-- What you will do --
Sort through the data and copy the lines holding the word "polar".

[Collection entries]
- - - - -

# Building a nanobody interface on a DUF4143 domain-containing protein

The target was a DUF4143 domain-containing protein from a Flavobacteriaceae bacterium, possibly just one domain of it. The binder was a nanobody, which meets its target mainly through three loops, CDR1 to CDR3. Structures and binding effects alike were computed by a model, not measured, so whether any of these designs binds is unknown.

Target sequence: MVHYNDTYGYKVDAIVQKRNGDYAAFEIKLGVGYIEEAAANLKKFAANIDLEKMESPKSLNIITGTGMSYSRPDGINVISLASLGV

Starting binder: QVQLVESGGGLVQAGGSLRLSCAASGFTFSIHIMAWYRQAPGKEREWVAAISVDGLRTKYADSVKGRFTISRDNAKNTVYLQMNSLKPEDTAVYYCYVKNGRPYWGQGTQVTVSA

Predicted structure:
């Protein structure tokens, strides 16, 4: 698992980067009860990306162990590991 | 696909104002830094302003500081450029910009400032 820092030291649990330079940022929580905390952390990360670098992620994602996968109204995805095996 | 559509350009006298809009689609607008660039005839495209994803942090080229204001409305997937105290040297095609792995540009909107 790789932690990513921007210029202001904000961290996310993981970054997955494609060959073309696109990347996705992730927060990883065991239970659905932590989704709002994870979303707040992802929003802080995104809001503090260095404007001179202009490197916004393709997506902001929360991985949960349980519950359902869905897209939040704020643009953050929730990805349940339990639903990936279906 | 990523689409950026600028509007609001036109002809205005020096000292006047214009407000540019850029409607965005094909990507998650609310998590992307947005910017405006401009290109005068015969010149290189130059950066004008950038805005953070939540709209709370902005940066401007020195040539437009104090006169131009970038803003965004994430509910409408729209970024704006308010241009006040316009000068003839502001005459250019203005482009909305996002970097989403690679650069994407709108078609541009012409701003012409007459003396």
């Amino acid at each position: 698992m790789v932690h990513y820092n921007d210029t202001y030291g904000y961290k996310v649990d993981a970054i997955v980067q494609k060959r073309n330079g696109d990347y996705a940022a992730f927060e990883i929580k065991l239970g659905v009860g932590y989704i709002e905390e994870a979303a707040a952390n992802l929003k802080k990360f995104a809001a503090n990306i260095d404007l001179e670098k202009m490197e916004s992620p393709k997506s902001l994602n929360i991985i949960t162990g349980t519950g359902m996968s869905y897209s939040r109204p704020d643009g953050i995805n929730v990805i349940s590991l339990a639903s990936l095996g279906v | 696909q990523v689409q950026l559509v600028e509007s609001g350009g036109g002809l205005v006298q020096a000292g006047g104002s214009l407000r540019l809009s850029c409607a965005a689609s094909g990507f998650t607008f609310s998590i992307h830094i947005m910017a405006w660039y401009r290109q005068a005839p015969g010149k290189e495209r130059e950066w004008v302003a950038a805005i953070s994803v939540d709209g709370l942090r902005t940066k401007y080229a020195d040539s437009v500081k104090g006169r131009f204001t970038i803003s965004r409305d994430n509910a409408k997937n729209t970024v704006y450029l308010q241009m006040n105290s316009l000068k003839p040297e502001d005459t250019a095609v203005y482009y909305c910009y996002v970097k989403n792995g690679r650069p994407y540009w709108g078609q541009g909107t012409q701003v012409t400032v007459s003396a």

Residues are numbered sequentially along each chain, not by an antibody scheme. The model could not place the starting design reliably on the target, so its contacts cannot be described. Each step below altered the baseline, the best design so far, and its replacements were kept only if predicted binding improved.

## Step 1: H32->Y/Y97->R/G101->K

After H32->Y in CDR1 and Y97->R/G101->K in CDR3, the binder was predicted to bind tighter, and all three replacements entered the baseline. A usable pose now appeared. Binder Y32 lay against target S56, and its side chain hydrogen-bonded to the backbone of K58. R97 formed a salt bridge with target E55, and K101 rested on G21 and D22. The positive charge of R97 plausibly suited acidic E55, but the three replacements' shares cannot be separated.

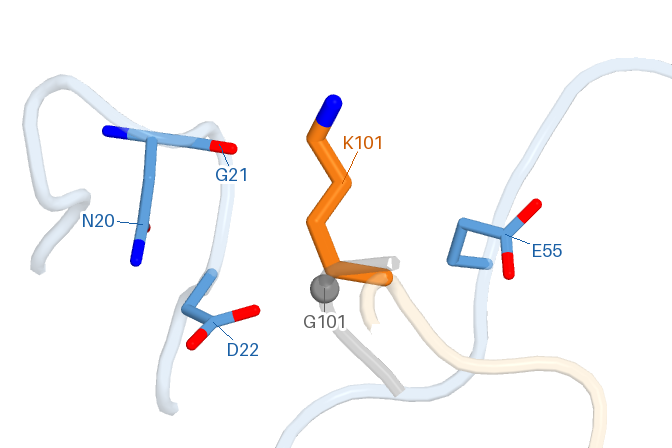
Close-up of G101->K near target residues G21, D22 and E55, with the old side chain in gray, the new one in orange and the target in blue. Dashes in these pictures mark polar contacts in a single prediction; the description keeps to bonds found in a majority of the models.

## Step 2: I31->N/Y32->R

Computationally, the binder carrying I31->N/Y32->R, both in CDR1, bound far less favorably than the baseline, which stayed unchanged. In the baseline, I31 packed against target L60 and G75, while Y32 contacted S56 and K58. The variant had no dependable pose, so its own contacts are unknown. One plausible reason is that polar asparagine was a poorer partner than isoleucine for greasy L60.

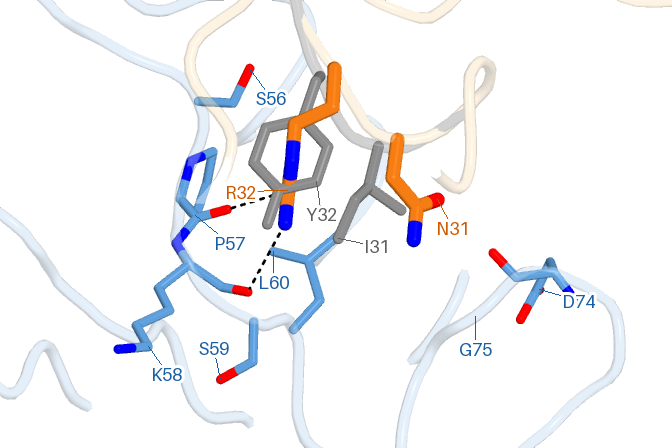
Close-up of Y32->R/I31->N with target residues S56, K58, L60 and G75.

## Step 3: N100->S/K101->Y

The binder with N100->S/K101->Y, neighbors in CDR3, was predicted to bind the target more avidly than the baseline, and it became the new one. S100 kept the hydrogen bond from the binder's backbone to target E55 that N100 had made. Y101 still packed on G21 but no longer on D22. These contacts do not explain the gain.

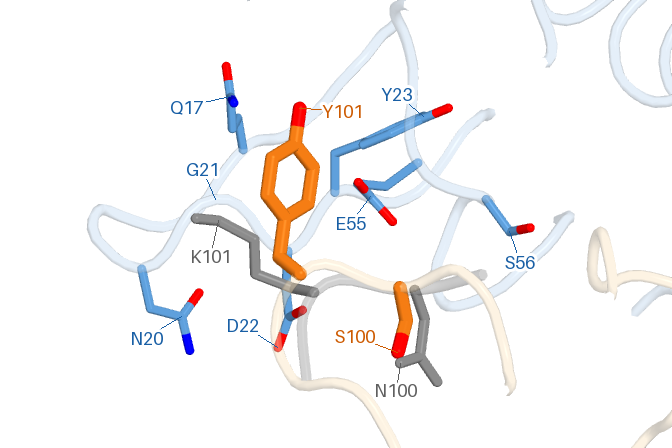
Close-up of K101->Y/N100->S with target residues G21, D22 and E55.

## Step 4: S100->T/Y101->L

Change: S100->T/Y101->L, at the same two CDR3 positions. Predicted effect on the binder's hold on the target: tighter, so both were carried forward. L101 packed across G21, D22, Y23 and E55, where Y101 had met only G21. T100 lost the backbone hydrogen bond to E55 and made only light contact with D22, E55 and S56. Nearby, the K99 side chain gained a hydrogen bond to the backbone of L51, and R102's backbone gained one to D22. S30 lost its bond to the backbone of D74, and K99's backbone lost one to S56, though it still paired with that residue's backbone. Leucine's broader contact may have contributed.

- - - - -

-- Result of this exercise --
Close-up of G101->K near target residues G21, D22 and E55, with the old side chain in gray, the new one in orange and the target in blue. Dashes in these pictures mark polar contacts in a single prediction; the description keeps to bonds found in a majority of the models.
Computationally, the binder carrying I31->N/Y32->R, both in CDR1, bound far less favorably than the baseline, which stayed unchanged. In the baseline, I31 packed against target L60 and G75, while Y32 contacted S56 and K58. The variant had no dependable pose, so its own contacts are unknown. One plausible reason is that polar asparagine was a poorer partner than isoleucine for greasy L60.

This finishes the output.